Exercise prompt:
Starting at the line that contains "## F31Y+I56M" and stopping after the line that contains "## I56N+D99P", transcribe the listing below exactly; do not include any pictures.

Data:
□ □ □ □
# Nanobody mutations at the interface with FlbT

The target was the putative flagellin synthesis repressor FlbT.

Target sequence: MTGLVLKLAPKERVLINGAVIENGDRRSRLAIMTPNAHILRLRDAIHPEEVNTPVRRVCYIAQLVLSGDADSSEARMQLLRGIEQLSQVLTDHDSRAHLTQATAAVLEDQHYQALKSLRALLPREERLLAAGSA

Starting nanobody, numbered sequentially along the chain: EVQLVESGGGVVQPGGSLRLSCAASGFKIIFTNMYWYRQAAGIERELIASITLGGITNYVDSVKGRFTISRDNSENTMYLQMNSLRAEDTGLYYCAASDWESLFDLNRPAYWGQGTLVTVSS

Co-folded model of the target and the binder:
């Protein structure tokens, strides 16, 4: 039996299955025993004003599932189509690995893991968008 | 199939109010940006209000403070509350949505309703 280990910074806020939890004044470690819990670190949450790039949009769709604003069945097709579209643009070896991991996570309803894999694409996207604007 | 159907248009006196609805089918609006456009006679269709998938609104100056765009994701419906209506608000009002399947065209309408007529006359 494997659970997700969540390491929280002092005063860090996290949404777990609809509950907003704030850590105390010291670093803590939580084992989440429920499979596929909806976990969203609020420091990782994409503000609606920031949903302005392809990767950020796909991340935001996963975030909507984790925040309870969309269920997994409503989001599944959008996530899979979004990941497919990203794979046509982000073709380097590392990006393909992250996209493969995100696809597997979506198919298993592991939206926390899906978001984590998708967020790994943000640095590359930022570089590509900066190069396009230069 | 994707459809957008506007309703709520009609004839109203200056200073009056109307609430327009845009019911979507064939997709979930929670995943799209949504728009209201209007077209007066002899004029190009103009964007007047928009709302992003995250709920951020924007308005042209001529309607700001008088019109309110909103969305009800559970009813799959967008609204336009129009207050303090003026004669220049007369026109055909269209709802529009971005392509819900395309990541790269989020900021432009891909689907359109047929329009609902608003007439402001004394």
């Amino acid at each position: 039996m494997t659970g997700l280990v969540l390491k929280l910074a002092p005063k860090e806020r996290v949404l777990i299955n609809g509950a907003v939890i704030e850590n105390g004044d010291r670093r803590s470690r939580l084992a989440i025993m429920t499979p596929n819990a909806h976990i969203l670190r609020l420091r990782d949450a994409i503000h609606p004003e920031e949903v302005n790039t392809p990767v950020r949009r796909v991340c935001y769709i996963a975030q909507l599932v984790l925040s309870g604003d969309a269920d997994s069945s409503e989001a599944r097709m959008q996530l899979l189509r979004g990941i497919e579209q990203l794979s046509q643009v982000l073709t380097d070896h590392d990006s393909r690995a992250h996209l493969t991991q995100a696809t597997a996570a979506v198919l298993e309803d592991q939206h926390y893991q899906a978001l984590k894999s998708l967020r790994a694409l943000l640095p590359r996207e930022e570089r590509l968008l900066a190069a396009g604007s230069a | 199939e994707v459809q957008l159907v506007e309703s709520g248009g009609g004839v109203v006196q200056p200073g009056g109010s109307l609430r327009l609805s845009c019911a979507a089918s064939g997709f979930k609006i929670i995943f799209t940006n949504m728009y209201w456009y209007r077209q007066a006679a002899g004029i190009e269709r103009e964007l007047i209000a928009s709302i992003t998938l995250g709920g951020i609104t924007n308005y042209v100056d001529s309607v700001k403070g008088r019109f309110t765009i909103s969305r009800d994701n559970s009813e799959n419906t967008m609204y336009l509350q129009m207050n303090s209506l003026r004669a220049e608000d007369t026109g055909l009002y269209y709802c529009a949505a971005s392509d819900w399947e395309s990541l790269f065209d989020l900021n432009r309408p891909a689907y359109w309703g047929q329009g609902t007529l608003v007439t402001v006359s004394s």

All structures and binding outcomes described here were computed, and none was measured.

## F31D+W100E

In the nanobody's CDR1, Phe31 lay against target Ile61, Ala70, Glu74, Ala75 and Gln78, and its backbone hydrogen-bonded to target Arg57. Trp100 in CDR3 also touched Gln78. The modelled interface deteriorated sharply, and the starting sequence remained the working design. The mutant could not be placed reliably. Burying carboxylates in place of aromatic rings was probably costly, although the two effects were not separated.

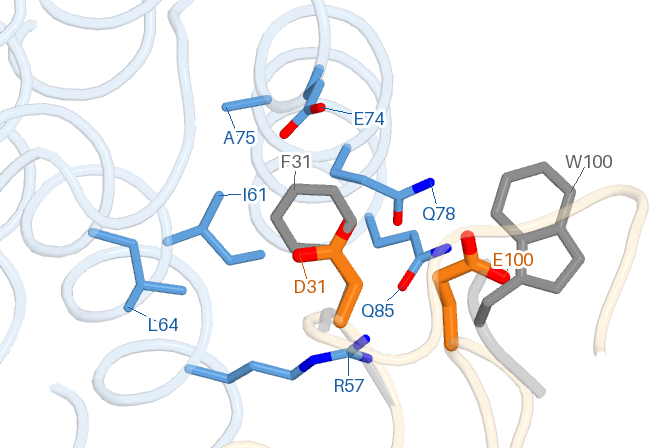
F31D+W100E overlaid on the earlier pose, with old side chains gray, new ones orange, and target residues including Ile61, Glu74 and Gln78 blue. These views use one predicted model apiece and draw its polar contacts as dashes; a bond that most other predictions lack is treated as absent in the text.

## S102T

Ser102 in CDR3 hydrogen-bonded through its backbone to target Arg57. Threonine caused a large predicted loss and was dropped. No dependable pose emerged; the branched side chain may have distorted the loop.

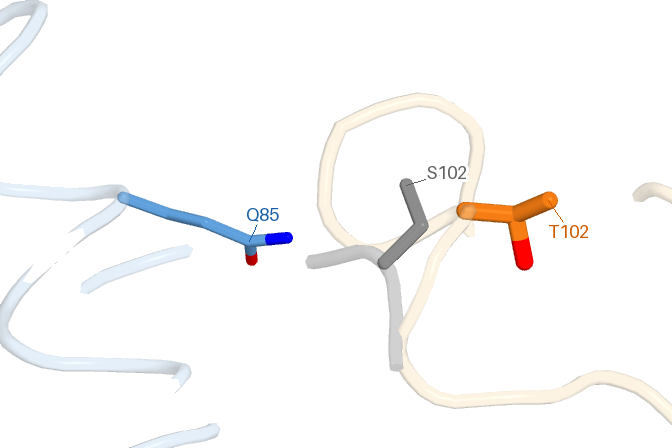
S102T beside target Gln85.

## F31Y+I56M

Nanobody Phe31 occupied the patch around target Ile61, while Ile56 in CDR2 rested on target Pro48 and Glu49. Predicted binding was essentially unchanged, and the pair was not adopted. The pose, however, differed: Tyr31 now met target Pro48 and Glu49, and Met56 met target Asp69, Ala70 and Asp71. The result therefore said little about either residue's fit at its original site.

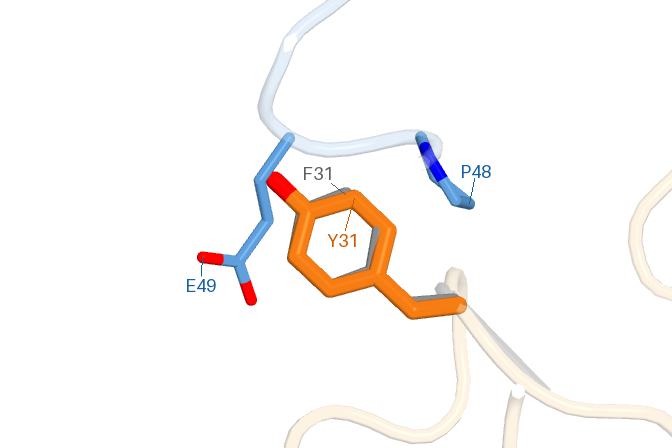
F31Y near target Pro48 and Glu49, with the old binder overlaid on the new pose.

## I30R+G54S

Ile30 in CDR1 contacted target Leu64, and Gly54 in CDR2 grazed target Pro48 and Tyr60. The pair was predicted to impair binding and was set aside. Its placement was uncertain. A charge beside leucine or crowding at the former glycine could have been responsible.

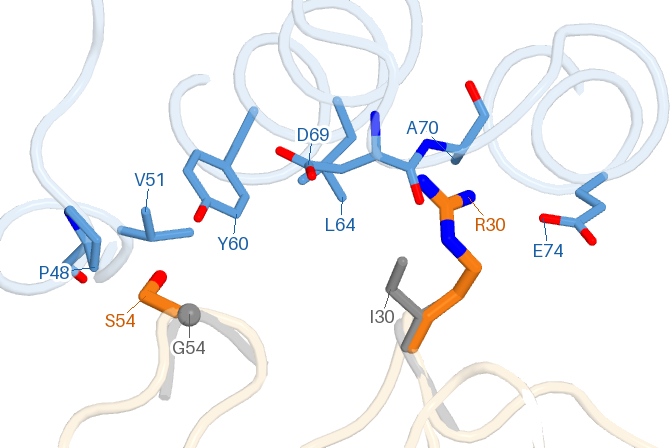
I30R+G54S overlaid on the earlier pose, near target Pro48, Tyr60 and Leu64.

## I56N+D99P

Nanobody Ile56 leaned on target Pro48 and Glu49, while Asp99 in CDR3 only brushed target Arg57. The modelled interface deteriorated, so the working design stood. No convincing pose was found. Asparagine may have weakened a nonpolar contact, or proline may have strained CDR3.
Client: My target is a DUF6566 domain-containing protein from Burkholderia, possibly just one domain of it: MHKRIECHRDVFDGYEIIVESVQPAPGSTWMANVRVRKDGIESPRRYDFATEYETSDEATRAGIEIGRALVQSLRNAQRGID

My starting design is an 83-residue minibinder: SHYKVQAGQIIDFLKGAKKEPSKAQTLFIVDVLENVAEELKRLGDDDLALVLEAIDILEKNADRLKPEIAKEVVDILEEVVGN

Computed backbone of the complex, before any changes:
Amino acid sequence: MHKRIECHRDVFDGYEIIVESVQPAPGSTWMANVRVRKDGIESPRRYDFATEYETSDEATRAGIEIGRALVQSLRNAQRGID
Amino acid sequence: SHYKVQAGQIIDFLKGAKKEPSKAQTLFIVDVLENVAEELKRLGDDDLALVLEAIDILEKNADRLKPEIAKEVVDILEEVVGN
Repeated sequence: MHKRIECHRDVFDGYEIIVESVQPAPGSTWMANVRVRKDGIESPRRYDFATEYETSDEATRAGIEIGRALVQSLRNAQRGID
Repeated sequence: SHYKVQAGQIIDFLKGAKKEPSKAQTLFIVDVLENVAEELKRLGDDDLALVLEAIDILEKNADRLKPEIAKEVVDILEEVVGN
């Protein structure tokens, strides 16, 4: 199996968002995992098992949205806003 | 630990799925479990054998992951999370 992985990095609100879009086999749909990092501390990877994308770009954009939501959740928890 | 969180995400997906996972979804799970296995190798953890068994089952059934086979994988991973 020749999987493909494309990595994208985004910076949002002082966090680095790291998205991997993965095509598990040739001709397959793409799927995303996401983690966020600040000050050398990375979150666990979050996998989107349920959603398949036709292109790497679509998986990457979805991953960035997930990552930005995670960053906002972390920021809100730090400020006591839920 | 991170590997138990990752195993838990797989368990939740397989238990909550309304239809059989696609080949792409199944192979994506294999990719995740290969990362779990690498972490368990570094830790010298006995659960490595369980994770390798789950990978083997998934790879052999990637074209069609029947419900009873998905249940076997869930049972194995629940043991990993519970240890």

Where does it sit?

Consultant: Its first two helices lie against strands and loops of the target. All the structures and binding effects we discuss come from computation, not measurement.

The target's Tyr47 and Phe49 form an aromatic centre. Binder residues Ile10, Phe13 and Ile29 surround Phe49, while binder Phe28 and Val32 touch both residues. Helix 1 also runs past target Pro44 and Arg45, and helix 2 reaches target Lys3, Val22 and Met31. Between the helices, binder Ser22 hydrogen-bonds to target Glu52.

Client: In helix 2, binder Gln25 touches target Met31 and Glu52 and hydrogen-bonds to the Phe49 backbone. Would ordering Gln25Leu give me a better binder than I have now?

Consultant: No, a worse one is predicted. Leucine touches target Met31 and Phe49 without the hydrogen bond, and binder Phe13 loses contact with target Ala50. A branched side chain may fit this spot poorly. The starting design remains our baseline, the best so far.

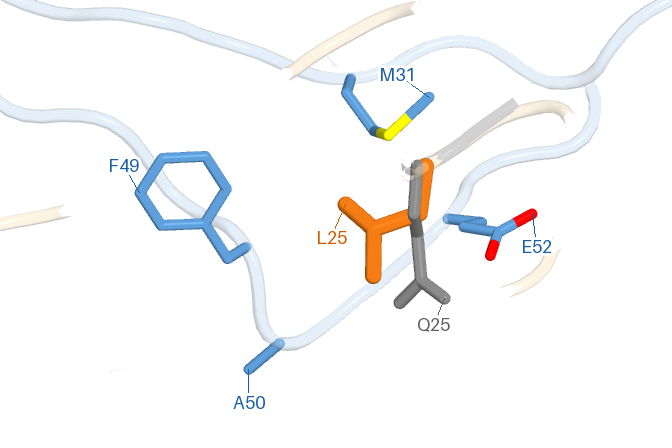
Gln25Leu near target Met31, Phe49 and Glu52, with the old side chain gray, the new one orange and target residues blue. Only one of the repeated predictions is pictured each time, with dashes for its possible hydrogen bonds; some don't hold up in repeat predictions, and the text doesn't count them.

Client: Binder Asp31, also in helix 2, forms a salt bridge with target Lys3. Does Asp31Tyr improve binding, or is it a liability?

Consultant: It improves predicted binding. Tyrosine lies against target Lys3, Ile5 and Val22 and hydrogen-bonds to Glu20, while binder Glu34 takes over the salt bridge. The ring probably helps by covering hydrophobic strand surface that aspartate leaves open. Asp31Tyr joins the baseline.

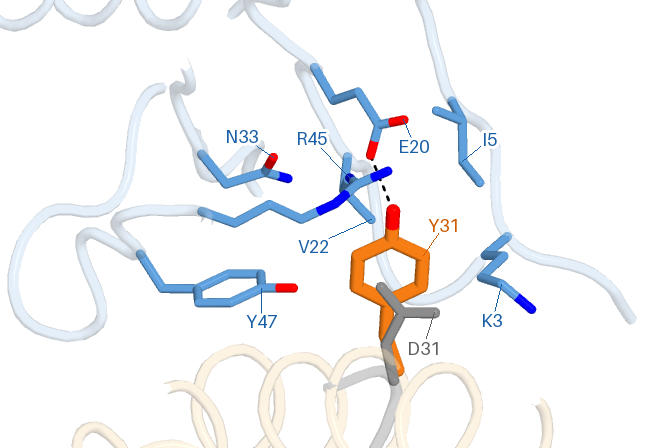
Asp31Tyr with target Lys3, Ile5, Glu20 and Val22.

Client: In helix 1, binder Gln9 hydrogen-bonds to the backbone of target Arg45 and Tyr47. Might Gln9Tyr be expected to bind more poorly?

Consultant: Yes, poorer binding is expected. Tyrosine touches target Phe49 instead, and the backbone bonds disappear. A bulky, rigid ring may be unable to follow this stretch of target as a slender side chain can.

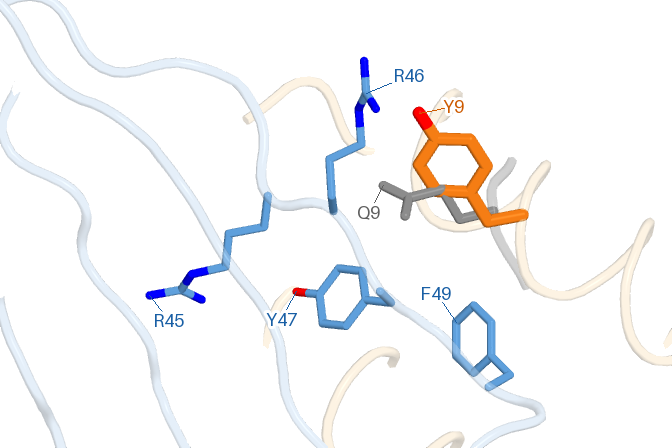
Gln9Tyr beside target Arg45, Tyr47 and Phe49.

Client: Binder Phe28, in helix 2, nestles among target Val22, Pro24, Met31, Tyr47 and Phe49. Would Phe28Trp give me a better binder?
□ □ □ □
Result for this exercise:
## F31Y+I56M

Nanobody Phe31 occupied the patch around target Ile61, while Ile56 in CDR2 rested on target Pro48 and Glu49. Predicted binding was essentially unchanged, and the pair was not adopted. The pose, however, differed: Tyr31 now met target Pro48 and Glu49, and Met56 met target Asp69, Ala70 and Asp71. The result therefore said little about either residue's fit at its original site.

F31Y near target Pro48 and Glu49, with the old binder overlaid on the new pose.

## I30R+G54S

Ile30 in CDR1 contacted target Leu64, and Gly54 in CDR2 grazed target Pro48 and Tyr60. The pair was predicted to impair binding and was set aside. Its placement was uncertain. A charge beside leucine or crowding at the former glycine could have been responsible.

I30R+G54S overlaid on the earlier pose, near target Pro48, Tyr60 and Leu64.

## I56N+D99P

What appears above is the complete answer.